Now, given that students pay ever more and more, and end up with ever higher debts when they graduate - let's ignore those scholarship receiving students attending investment banks with a little bit of education attached to them, like Harvard University, Princeton and other elitist outfits - it seems worth asking, why students continue to study for degrees in the arts and humanities, given that such degrees are not exactly leading to straightforward money-printing-press-equivalent degrees as law and medicine degrees , or even engineering degrees do.
Well, and here is the surprising finding from Great Britain: It is so, because only 35% of students polled in the UK declared that their primary reason for studying what they studied was the job prospects. 38% declared that they studied what they studied because of their love for the subject of their course. (This, of course includes people for whom their choice of study subject is both a subject that they love, and a subject that they chose because of job prospects.) That I find surprisingly reassuring.

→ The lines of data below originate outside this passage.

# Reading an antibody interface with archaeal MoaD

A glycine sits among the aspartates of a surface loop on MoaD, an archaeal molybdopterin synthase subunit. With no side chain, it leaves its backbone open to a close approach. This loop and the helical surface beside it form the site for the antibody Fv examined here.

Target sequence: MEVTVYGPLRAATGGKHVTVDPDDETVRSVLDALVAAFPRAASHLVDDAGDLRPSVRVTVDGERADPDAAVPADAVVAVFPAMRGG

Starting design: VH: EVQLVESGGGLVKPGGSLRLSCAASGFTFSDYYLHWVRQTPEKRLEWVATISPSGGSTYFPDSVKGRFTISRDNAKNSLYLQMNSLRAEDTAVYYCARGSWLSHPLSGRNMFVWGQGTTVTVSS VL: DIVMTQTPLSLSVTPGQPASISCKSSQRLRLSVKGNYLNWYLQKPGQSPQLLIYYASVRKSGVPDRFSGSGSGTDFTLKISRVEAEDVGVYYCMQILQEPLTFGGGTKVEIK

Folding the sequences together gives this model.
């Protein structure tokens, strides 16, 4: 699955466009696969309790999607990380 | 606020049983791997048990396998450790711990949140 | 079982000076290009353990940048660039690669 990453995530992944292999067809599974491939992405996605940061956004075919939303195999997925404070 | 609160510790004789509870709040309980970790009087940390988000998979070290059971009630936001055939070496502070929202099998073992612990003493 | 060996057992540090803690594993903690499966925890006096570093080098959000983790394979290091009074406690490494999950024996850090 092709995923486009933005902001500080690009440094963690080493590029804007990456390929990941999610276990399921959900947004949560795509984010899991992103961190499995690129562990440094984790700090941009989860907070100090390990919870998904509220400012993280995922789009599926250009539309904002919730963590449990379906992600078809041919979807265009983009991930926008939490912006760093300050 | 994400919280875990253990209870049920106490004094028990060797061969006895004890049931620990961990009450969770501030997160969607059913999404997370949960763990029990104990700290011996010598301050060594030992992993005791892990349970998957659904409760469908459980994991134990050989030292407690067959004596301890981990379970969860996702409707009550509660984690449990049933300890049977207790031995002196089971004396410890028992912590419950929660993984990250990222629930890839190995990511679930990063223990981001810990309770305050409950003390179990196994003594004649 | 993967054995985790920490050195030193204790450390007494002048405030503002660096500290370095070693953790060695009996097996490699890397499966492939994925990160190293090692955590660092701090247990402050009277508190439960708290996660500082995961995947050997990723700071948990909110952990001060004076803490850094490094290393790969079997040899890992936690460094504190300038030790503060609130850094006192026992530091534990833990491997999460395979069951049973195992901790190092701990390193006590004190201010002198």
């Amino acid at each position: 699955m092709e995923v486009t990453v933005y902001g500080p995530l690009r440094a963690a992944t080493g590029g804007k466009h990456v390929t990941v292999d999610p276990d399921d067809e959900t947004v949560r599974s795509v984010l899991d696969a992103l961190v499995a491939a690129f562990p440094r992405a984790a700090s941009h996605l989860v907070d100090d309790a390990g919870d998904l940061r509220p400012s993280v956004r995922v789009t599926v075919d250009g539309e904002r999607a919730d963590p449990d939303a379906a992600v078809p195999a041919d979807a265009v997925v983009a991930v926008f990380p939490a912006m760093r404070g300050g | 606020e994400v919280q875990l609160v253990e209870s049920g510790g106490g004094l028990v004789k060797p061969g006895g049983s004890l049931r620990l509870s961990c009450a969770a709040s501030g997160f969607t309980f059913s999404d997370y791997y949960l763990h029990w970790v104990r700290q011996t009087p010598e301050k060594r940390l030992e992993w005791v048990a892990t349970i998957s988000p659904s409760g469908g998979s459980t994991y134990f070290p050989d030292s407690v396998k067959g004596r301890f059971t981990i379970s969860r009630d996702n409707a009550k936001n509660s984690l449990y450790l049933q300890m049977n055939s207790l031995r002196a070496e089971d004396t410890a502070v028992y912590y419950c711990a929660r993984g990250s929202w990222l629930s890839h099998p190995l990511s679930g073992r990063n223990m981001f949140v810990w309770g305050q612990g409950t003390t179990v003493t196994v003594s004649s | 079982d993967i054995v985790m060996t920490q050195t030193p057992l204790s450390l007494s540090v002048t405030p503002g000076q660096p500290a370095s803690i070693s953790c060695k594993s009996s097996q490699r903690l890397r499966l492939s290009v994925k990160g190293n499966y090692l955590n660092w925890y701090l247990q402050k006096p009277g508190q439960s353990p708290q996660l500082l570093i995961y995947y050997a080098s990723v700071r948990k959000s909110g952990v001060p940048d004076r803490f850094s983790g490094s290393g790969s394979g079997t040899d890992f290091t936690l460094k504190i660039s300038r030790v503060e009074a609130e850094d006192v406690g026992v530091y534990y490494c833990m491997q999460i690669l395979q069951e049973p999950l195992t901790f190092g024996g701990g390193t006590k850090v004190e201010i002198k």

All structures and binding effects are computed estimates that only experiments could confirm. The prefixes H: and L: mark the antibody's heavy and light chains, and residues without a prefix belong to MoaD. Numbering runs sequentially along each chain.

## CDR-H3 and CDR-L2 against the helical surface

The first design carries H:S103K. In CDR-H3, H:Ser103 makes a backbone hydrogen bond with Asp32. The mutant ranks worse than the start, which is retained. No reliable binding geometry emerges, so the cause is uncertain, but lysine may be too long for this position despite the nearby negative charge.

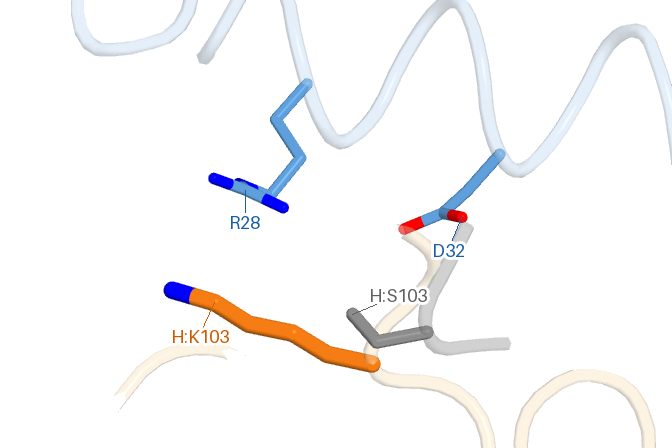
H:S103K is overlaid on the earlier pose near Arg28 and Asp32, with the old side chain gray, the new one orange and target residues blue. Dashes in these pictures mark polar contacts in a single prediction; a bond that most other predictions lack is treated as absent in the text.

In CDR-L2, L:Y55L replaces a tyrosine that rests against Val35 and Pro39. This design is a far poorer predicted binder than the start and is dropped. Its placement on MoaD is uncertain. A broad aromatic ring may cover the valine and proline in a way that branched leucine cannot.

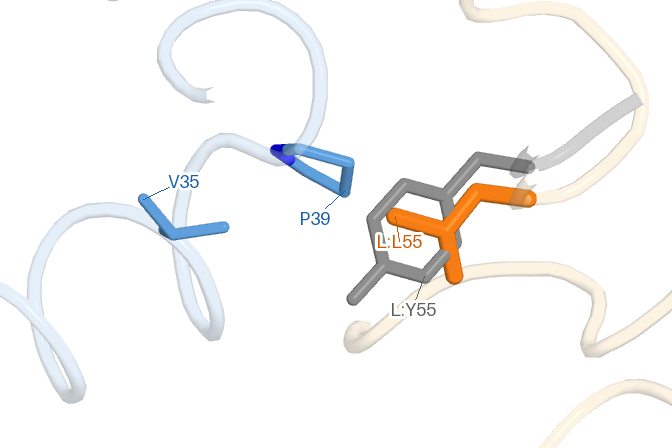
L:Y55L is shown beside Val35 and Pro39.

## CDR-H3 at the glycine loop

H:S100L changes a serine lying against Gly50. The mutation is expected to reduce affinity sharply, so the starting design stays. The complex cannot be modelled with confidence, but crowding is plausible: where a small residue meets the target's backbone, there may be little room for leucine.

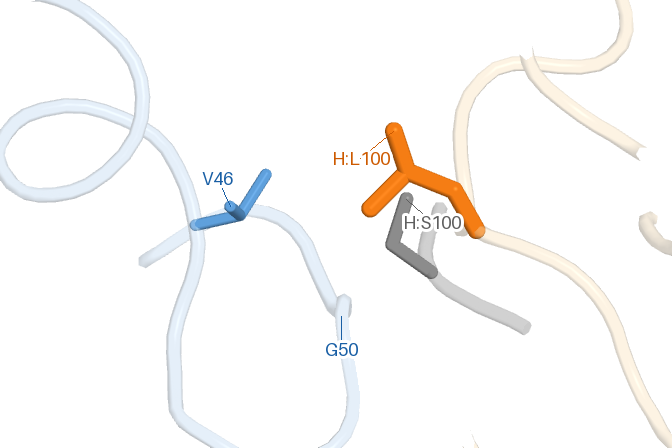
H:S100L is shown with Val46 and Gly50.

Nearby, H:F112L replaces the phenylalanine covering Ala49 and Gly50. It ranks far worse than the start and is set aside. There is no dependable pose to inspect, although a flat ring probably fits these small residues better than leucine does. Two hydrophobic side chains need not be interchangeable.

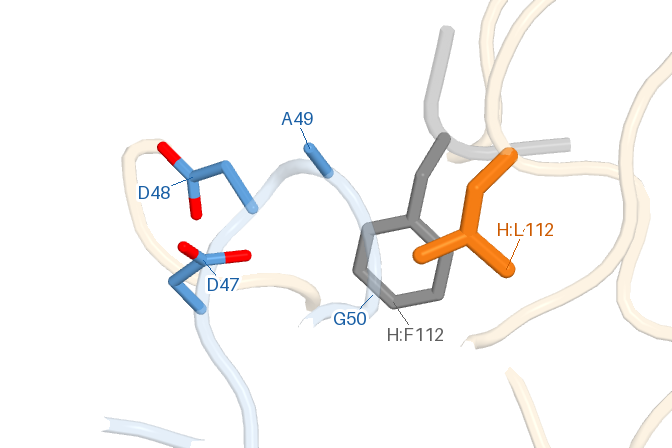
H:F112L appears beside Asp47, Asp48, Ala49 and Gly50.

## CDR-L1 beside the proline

Despite various governments' efforts to eliminate anything to do with culture from universities (by starving the arts and humanities of funding for research and teaching), our new 'customers' voted with their feet and elected to study arts and humanities subjects anyway. Many young people seem to have decided that universities are not merely educational factories designed to offer glorified vocational training and pseudo-academic degrees like Master's degrees in jeans design and similar such nonsense.
It is fair to say that academics have failed in most countries pretty miserably in defending the academy against the onslaughts of those aiming to transform universities into vocational training outfits. Students' love for the subjects they choose are probably one of the reasons for why arts and humanities continue to thrive these days, despite all the dooms-day sayers.